Aerobic exercise, at least 30 minutes every day and practiced regularly, has been proven to burn fat and toning muscles. That's why aerobic exercise should be part of a strategy to cut the excess weight.

Nevertheless, if we add aerobic exercises with muscle building exercises, like lifting weights, the result will be better. "Muscle tissue requires more calories," says Janet Walberg Ranin, PhD, professor in the Exercise Science Program at Virginia Polytechnic Institute, USA.

If we increase muscle mass while reducing fat, then we increase the burning capacity. "Until the evening, when you sit in meetings or reading, your muscles are just continuing to work to burn calories," says Ranin.

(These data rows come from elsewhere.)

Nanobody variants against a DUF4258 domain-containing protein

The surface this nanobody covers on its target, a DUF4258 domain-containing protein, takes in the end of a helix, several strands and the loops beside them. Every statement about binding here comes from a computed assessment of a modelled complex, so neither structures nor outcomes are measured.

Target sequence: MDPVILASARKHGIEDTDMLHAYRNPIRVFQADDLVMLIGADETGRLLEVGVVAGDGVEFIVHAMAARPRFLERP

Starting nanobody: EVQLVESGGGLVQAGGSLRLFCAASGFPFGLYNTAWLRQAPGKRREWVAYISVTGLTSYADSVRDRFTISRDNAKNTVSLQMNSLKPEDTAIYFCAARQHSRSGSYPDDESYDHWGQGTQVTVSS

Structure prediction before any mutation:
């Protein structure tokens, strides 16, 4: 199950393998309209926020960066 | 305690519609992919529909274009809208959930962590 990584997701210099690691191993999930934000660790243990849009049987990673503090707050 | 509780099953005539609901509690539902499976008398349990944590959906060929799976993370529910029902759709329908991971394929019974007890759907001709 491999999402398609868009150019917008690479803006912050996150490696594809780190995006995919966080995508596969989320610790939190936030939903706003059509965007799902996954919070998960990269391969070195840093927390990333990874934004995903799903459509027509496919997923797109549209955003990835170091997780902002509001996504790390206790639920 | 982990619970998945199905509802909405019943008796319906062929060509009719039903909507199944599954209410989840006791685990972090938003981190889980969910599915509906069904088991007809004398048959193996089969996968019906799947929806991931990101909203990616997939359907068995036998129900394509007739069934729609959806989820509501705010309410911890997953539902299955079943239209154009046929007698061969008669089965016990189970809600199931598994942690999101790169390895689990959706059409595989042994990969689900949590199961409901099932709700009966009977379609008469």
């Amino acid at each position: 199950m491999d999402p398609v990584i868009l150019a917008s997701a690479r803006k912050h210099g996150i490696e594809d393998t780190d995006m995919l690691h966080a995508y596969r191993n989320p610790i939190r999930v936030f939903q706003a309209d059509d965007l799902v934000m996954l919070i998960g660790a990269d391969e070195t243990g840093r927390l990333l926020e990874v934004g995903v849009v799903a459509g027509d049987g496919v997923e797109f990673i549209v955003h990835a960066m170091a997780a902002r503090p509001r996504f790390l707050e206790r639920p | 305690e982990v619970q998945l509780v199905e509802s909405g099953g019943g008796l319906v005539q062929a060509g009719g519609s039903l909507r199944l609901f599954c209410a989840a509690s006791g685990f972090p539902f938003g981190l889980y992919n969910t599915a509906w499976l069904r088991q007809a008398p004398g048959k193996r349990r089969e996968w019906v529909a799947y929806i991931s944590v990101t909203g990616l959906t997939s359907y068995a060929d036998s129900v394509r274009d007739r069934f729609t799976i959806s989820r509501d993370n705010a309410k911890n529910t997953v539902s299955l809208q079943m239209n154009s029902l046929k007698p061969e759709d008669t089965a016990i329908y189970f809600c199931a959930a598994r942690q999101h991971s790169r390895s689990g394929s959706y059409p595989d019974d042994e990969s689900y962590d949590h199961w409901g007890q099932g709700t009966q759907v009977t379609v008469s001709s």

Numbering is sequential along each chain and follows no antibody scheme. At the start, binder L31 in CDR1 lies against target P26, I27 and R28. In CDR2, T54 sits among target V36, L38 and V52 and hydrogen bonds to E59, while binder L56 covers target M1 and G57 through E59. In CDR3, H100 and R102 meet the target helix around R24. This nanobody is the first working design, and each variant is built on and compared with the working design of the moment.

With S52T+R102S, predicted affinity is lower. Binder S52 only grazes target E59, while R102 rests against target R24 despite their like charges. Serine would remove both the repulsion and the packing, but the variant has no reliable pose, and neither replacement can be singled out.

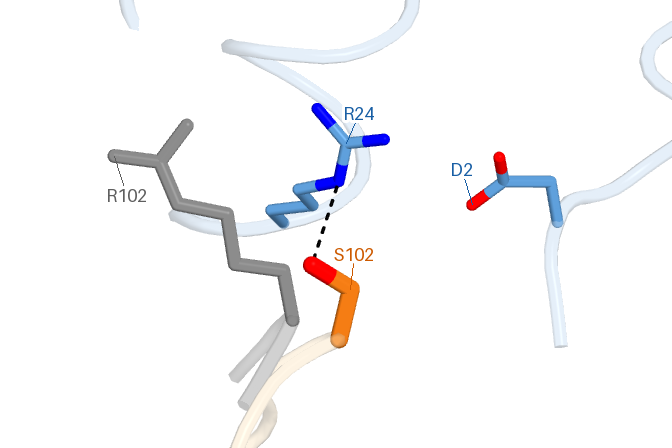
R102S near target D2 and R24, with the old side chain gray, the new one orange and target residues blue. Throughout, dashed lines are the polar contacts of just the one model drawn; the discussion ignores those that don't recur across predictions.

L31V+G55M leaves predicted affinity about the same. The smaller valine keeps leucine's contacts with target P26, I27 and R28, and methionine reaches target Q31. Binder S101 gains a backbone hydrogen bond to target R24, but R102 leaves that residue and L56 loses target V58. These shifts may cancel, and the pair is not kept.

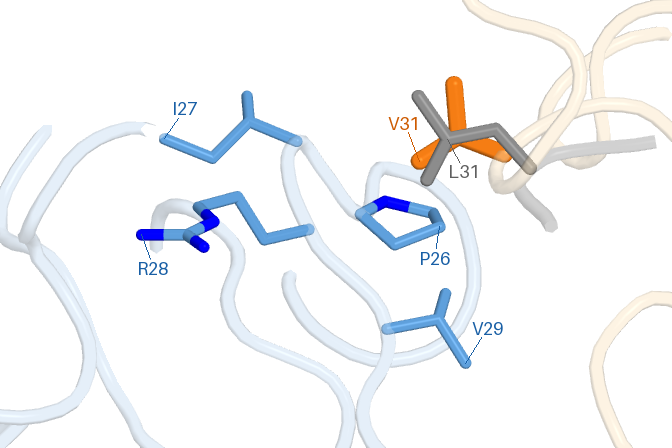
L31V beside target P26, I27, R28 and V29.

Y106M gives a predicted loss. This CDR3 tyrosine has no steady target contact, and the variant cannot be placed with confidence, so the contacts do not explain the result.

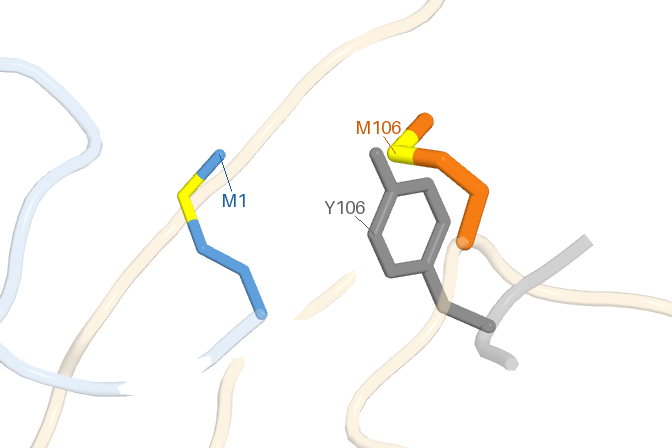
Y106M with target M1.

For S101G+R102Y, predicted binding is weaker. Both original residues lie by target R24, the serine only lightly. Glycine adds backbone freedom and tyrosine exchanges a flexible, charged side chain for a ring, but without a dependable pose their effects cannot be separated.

Endurance exercise is not only limited to lifting weights. If you really want to train other muscle groups, the best way is to go to the gym and ask the coach demonstrate proper exercises. In the gym too often there are various tools to use the neck muscles, arms, chest, or legs. If you already know, you could do a similar exercise at home.

Choose the regular practice of a fairly intense, frequent, and in a sufficient period of time with the right kind of exercise gradually. The more often you do it, the faster increase your muscle mass. Thus, the more fat is burned.